Another excellent question of yours and I trust you'll permit me some levity:

This sort of adaptive evolutionary development may go as far back as when arseholes first pointed to the ground and early primates began to sit upon them resulting in the first sit down strike.

The sticks are sharp it's just gone dawn
We're sitting here upon the lawn
Mbobo shrieks attack and we don't go

1
  1. It depends on the situation. Mostly, I endeavor to avoid violence.
  2. I don’t know.
  3. I don’t know.
2

In my opinion:

  1. Responding to violence or oppression with a non-violent yet power stripping consequence has an advantage because often the non-violent approach is more long lasting, makes a point, is a teachable moment and removes the victim from continued violence or oppression in most cases, at least that would be the goal.

  2. Human nature and thoughtful responses have not been documented in writing for all that long, so I'm guessing concepts such as fairness have existed since before history was documented, so maybe wisdom passed down through generations via verbal story telling?

  3. The human mind would be the source, with the sense of fairness and self esteem we all should feel, and can expect as long as society around us supports that thought.

0

I think this belongs in the Philosophy group. I know I don't give a shit about it.

0

GHANDI?
MARTIN LUTHER KING?
Those names ring any bells for ya?

1

@skado

Do your own research.

This is my own research.

If you know of a better way to learn the opinions of my fellow AgnosticDotCom members, I’ll happily look into it. Thanks.

2

I believe that the orginal intent of the oriental martial arts was to block or disable a violent person and not to kill him as in Kung fu practiced by Shaolin Monks.

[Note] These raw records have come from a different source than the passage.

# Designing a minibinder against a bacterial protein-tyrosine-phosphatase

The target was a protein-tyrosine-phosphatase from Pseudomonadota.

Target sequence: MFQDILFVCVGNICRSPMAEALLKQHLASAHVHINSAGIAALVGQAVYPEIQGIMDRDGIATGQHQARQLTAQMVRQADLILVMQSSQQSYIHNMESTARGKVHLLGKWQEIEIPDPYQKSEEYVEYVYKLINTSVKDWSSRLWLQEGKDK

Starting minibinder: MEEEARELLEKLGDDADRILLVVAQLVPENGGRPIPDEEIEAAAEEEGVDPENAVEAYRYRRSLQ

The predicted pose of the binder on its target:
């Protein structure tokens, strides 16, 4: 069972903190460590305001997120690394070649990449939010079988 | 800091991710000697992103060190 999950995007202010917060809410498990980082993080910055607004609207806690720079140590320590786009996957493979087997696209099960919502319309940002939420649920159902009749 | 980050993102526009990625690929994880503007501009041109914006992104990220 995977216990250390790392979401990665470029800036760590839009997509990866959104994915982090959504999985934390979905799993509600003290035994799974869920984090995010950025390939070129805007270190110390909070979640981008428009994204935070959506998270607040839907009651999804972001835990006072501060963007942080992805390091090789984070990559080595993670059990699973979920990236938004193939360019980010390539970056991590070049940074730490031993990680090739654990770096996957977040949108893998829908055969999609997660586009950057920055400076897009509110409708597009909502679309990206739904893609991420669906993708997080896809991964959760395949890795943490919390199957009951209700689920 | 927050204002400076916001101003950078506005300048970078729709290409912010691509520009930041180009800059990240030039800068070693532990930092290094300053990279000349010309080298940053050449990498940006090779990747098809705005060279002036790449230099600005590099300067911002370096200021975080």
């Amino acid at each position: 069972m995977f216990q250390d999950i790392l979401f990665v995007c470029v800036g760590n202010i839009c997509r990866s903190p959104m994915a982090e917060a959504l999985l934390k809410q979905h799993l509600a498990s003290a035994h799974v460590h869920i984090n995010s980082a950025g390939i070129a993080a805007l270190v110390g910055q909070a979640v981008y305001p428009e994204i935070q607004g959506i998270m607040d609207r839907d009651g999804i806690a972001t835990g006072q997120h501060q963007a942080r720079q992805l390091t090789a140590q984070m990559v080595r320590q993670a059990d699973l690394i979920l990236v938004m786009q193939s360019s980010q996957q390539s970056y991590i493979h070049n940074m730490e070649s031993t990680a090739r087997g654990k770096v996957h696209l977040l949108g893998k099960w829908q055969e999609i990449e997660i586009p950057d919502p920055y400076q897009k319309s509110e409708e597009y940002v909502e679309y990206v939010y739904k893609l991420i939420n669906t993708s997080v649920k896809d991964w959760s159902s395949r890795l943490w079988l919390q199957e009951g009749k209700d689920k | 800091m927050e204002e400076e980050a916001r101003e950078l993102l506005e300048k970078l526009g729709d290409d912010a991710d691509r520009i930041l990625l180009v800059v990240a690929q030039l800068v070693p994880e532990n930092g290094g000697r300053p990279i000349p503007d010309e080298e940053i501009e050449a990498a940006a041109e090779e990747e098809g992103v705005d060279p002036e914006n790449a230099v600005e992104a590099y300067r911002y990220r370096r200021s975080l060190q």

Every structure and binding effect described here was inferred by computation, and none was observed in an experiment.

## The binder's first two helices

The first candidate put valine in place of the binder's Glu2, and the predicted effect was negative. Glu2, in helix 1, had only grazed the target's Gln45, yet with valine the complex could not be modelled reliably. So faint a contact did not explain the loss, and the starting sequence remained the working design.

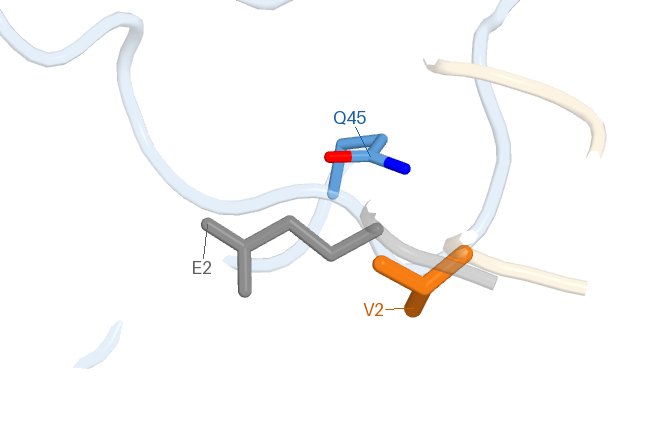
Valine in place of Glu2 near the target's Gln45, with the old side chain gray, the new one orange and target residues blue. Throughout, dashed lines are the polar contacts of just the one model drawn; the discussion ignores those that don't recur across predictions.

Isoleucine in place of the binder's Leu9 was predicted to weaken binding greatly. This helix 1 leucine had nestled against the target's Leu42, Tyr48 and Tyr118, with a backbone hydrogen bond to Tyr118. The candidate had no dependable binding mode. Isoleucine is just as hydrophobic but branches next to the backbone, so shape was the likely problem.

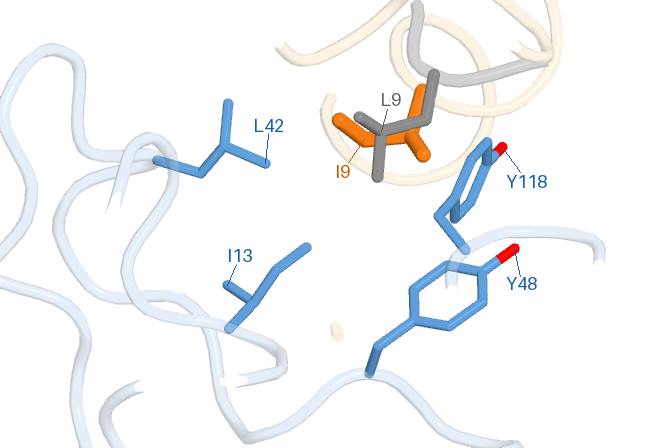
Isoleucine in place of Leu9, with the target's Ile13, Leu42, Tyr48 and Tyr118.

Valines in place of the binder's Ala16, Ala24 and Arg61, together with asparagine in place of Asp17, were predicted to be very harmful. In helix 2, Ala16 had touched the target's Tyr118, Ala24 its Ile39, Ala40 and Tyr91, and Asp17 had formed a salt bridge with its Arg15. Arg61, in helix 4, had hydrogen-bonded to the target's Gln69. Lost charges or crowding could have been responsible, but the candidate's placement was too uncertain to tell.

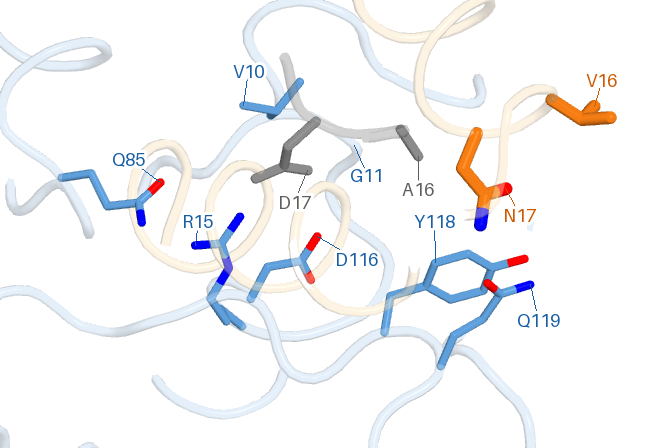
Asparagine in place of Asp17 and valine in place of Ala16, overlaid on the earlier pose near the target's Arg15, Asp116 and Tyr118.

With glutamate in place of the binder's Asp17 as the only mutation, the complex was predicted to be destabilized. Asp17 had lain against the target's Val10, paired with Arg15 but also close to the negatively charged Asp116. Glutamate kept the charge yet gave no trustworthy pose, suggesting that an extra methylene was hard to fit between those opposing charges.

The earliest example of non violent response that springs to mind is that of Mohandas Gandhi in 1906 at the onset of the South African campaign for Indian rights. However, Ghandi supported an oppressive cast system.

The martial arts in China have a long history and records vary but it seems like they began somewhere around 500 BC.

0

From your #1, remove “or oppression”.

  1. With it removed. When I use tit-for-tat well, I feel a satisfaction I otherwise don’t feel.

  2. I don’t care.

  3. I don’t care.

4

"If you truly loved yourself, you would not hurt another." Buddha

And several others like it, take it back to at least six hundred BCE.